*TASK GOAL*. The required output is a copy of each line in the material below that includes "sequence".

*INPUT RECORDS*.
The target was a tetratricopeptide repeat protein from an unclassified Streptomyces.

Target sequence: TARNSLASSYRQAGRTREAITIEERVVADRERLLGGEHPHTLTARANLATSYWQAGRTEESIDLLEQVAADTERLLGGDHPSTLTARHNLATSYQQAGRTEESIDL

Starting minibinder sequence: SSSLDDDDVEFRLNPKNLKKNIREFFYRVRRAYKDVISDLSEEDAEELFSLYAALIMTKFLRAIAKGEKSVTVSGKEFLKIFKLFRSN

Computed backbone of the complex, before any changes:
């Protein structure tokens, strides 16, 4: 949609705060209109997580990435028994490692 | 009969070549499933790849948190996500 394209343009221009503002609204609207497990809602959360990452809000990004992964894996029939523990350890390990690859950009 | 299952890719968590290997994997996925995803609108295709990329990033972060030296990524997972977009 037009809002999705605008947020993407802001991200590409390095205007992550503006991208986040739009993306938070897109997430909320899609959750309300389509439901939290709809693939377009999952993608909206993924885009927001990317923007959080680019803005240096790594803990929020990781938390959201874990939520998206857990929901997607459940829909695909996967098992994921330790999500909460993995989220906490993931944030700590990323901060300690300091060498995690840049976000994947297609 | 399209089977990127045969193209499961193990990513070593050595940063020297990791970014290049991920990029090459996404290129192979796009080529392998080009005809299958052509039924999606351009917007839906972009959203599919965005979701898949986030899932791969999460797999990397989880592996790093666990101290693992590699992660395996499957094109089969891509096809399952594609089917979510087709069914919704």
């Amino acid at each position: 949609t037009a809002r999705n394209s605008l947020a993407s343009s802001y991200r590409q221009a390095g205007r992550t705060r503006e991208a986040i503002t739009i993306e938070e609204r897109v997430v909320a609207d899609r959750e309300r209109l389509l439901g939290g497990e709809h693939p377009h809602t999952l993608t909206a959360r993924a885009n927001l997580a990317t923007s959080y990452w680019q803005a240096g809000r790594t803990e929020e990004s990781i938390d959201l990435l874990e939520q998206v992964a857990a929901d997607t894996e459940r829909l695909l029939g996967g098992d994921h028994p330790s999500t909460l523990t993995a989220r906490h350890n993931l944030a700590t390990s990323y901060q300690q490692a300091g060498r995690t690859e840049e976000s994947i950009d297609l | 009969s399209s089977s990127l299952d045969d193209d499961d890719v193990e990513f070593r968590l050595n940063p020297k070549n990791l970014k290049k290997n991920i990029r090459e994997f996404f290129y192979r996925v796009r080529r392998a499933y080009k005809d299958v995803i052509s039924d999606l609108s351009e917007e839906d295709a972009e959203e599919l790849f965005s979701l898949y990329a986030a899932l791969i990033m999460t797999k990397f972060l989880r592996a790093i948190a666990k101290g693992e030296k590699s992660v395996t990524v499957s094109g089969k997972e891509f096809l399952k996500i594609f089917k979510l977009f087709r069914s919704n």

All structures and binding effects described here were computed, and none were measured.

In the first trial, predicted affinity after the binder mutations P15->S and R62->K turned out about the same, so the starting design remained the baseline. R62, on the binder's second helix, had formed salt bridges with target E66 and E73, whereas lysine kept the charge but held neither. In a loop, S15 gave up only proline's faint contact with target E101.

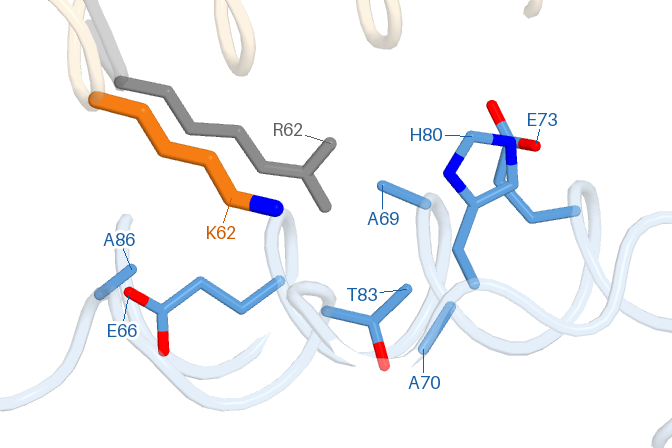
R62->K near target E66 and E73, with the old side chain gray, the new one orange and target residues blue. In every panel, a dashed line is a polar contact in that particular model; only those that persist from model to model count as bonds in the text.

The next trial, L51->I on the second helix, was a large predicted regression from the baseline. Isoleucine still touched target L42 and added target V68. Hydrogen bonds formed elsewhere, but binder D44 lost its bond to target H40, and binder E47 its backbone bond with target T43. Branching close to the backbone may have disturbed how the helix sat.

*EXPECTED ANSWER*.
Target sequence: TARNSLASSYRQAGRTREAITIEERVVADRERLLGGEHPHTLTARANLATSYWQAGRTEESIDLLEQVAADTERLLGGDHPSTLTARHNLATSYQQAGRTEESIDL
Starting minibinder sequence: SSSLDDDDVEFRLNPKNLKKNIREFFYRVRRAYKDVISDLSEEDAEELFSLYAALIMTKFLRAIAKGEKSVTVSGKEFLKIFKLFRSN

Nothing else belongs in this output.